BEGIN Input material

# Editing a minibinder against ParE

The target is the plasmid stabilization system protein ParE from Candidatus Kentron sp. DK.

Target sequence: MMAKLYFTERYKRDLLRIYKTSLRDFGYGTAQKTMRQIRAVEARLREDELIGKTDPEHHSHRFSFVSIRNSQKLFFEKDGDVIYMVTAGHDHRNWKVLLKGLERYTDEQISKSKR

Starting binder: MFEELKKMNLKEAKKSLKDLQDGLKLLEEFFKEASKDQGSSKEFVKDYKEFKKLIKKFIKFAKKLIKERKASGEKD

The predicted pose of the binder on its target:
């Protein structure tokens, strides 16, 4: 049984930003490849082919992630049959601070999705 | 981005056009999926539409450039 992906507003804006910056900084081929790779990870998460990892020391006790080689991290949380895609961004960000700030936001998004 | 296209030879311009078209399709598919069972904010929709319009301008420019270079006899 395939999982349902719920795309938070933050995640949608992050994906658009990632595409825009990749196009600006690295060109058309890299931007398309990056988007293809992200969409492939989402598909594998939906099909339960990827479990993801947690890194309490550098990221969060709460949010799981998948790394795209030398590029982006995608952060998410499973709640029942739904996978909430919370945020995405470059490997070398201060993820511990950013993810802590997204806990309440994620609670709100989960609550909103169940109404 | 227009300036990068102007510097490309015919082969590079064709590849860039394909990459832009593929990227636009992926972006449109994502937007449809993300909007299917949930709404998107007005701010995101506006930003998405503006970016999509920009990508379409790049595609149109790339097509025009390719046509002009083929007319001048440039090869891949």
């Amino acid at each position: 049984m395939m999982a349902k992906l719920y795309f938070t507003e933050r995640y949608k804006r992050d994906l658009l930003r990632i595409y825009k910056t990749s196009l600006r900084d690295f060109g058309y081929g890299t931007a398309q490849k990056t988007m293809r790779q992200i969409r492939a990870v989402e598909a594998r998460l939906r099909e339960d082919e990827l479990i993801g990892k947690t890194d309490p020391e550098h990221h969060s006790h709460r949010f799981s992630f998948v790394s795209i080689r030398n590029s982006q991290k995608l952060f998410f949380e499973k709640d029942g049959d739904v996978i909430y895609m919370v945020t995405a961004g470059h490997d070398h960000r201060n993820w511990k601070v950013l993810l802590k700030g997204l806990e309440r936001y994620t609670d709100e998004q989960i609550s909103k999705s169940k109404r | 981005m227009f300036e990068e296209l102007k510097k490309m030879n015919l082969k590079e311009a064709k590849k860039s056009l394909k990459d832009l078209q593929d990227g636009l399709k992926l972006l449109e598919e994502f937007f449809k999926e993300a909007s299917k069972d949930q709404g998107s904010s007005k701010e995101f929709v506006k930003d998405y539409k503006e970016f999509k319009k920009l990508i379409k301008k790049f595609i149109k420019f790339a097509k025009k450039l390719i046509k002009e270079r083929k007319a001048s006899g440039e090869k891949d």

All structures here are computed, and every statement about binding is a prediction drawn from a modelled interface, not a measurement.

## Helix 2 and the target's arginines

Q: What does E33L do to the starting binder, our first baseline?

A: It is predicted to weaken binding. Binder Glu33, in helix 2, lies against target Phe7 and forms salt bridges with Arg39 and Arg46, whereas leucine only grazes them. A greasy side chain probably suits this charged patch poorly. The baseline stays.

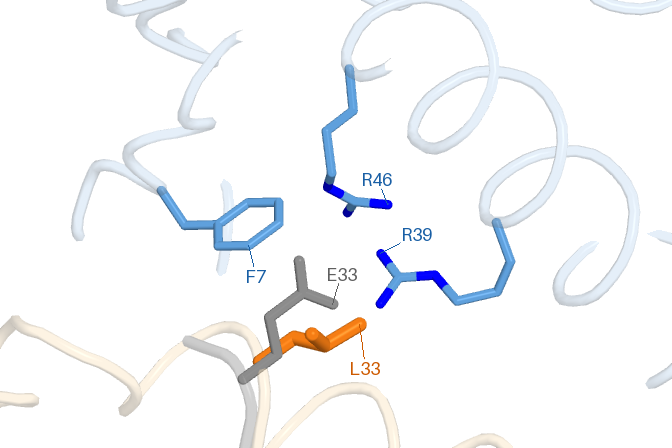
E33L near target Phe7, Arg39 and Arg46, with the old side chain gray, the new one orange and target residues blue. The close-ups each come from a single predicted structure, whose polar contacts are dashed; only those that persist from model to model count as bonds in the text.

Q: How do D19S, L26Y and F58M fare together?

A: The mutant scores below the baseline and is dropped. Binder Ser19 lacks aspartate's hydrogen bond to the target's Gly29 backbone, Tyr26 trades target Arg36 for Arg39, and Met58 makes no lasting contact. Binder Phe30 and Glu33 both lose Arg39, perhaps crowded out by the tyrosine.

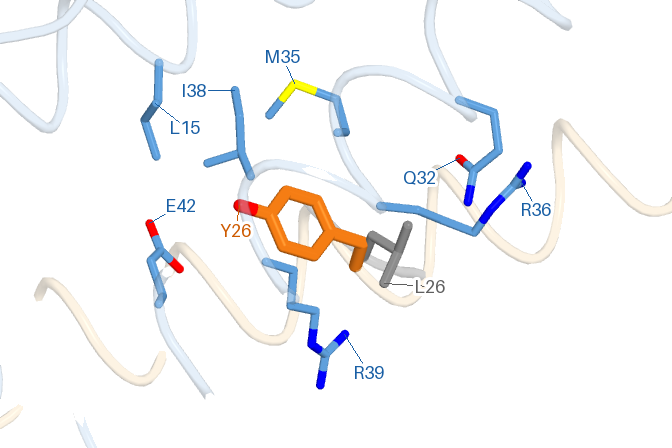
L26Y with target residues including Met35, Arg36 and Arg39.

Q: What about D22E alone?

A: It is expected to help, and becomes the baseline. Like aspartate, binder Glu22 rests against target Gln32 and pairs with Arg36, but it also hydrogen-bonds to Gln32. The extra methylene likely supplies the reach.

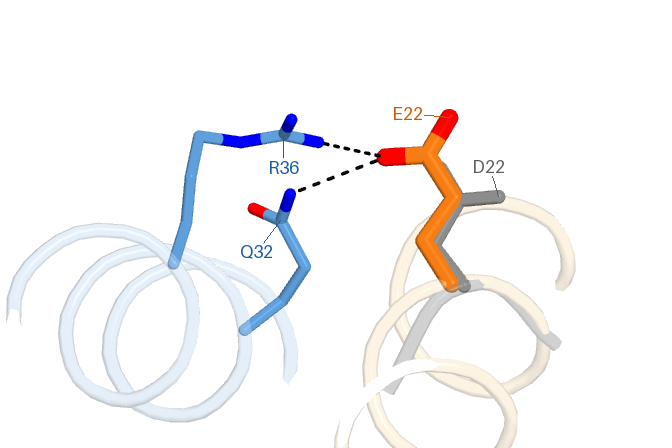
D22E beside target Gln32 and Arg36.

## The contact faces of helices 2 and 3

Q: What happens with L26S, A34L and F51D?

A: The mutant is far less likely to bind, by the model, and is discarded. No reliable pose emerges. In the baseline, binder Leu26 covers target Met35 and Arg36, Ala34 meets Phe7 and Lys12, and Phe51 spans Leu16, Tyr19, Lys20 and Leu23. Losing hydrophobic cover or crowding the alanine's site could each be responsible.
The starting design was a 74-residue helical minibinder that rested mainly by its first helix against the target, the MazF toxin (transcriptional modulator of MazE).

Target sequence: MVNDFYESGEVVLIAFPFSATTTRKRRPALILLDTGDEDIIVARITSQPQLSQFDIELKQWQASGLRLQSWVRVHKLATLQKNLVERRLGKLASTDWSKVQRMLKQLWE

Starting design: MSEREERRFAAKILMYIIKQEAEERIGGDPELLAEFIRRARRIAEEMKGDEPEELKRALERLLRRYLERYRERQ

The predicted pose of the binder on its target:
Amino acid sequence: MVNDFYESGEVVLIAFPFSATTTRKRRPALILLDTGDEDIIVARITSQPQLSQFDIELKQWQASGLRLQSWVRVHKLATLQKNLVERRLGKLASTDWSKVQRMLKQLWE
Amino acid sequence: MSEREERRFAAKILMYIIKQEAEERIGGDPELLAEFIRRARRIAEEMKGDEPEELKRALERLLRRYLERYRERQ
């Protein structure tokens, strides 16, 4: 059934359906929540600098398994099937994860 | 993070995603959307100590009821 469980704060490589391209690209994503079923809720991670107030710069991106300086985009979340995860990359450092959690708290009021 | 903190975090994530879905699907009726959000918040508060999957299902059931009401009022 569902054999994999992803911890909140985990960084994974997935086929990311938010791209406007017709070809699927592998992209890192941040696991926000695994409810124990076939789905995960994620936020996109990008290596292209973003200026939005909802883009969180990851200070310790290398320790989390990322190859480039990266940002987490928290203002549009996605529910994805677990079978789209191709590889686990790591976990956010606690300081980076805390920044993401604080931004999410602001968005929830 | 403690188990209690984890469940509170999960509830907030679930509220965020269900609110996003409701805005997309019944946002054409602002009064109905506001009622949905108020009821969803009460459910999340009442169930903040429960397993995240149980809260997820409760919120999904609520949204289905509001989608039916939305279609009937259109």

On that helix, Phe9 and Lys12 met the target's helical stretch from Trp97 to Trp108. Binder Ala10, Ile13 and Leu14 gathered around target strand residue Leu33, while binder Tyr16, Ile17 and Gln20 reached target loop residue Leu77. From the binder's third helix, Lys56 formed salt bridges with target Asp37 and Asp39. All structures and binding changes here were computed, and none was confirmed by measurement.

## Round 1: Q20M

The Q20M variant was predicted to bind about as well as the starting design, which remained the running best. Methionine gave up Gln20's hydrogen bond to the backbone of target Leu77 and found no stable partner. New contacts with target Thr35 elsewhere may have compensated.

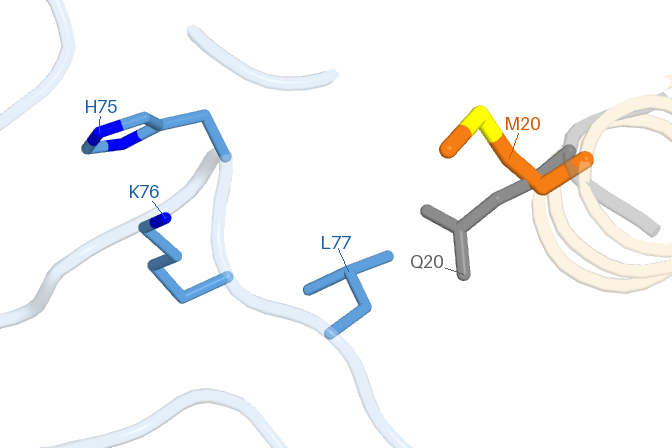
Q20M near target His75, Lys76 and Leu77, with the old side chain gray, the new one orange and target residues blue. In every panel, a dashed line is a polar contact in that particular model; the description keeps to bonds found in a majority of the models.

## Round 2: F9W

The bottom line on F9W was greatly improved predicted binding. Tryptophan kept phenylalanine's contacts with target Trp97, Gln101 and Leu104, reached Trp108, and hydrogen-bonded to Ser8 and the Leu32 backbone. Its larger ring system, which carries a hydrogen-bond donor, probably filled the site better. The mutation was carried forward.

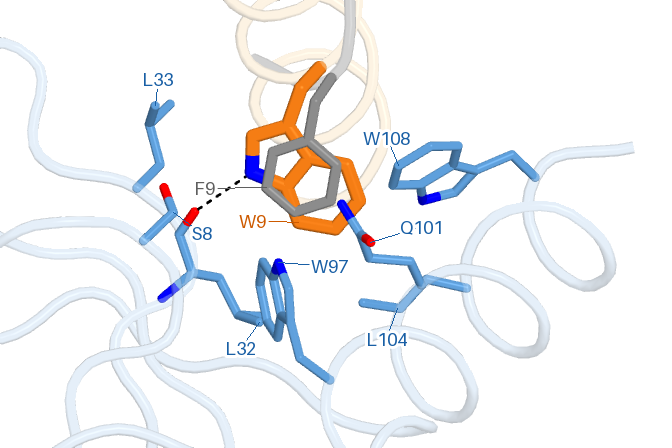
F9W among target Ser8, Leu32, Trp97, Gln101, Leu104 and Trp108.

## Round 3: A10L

END Input material

• Task description: Show every line from the listing above in which the string "gray" appears.

• Solution:
E33L near target Phe7, Arg39 and Arg46, with the old side chain gray, the new one orange and target residues blue. The close-ups each come from a single predicted structure, whose polar contacts are dashed; only those that persist from model to model count as bonds in the text.
Q20M near target His75, Lys76 and Leu77, with the old side chain gray, the new one orange and target residues blue. In every panel, a dashed line is a polar contact in that particular model; the description keeps to bonds found in a majority of the models.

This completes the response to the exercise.